Worst December Since the Great Depression? There Is More To The Story

If you have been following the markets or the news, you have undoubtedly seen the common drumbeat that the stock market is poised to have its worst December since the Great Depression.  That doesn’t sound good.  We thought we should dig into the numbers a bit to find out how bad this really is.  First, the articles are right.  The S&P 500, with about three hours left until the end of trading on December 31, 2018, is showing a -9.6% loss for the month.  That would rank as the second-worst December ever.  The articles don’t tell you that anything more than a -5.8% loss would be able to grab the same headline (the worst loss in December, not occurring during the Great Depression, was -5.8% in 2002).  I’m not saying a -5.8% loss isn’t terrible, but I’m not sure it’s in the same category as a headline of “worst since the Great Depression.”

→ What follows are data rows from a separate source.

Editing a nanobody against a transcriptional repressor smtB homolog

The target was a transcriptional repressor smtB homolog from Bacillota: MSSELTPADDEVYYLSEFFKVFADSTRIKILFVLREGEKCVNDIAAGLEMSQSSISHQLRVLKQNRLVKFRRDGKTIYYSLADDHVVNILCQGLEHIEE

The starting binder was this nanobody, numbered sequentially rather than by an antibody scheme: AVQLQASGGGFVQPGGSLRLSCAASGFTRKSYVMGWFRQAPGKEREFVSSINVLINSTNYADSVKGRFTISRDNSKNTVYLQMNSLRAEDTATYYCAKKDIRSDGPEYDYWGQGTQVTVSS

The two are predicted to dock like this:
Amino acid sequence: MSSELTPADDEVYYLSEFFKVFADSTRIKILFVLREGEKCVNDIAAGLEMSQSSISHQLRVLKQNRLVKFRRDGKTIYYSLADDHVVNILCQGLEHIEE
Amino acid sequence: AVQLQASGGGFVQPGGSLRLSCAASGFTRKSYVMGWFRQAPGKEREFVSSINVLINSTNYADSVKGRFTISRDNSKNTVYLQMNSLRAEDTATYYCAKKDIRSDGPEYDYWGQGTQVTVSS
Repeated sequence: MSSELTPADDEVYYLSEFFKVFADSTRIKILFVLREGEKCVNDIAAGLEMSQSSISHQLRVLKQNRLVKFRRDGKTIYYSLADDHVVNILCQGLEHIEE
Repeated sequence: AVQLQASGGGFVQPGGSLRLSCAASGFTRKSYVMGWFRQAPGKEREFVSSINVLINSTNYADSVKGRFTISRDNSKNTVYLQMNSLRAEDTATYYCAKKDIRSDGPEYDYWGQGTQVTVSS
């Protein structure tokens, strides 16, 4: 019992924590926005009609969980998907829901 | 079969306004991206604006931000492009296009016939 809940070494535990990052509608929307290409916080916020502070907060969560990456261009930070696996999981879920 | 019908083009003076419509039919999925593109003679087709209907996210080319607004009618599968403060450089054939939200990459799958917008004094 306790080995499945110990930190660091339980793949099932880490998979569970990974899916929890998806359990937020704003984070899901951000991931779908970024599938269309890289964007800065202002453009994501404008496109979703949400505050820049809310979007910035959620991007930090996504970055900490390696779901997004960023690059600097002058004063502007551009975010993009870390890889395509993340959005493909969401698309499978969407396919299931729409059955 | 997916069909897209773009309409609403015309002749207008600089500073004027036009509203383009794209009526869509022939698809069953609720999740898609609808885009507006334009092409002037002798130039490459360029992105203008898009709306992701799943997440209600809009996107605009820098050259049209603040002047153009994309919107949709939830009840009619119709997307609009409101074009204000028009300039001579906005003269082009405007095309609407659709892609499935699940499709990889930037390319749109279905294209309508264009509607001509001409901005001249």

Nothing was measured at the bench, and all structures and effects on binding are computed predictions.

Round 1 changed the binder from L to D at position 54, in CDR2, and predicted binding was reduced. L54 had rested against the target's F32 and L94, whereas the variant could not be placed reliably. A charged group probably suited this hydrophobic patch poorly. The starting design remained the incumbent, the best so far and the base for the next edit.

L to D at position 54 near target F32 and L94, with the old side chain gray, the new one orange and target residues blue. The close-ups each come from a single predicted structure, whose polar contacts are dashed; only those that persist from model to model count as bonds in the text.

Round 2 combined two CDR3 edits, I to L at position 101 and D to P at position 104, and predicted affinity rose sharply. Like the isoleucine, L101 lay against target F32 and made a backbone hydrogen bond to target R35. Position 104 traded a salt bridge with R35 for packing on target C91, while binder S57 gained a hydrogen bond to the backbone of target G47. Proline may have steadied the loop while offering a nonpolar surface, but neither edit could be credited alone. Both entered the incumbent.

When we look at all months (not just December), the current loss in the S&P 500 doesn’t even rank in the top 20 worst losses.  In fact, as it stands now, it is #29, putting it in the worst 2.5% of months since 1926.  Unfortunately, while this is unpleasant, it is not outside the realm of normal.  Based on history, we would expect to see a month like December about once every 3.5 years.  While we consider all the statistics, here are what some of the key takeaways are:

  • It doesn’t matter too much– unless you have all your money in stocks and need to cash it in immediately, the market’s monthly gyrations don’t matter too much. Time IN the market matters, and those who have 5 or 10 years before they need to touch their stock investments have a very high probability of seeing gains from these levels.
  • Diversification helped– while US stocks were hit hard in December, International Stocks (-6.3%), Emerging Market Stocks (-4.7%), and Bonds (+1.5%) all lessened the blow. Being diversified may not have generated a positive return, but it certainly smoothed out your ride during a tough month.
  • News headlines sell– newspapers and media outlets are not paid based on subscription sales and eyeballs on their websites. Think if they wrote, “Stock Market on Pace for 29thWorst Monthly Loss on Record”.  No one would read the article.  As you are reading any analysis, you should always ask yourself, does the author have a bias?  He/she almost always does.  Media is trying to get your eyeballs; stock managers want you to be optimistic and buy their fund, bond managers want you to be pessimistic and buy their fund.  Independent advisors are probably one of the only sources of news/commentary that tends to be thinking about the client’s interest.

We wish all of you a pleased holiday and a prosperous New Year!

Information contained herein has been obtained from sources considered reliable, but its accuracy and completeness are not guaranteed. It is not intended as the primary basis for financial planning or investment decisions and should not be construed as advice meeting the particular investment needs of any investor. This material has been prepared for information purposes only and is not a solicitation or an offer to buy any security or instrument or to participate in any trading strategy. Past performance is no guarantee of future results.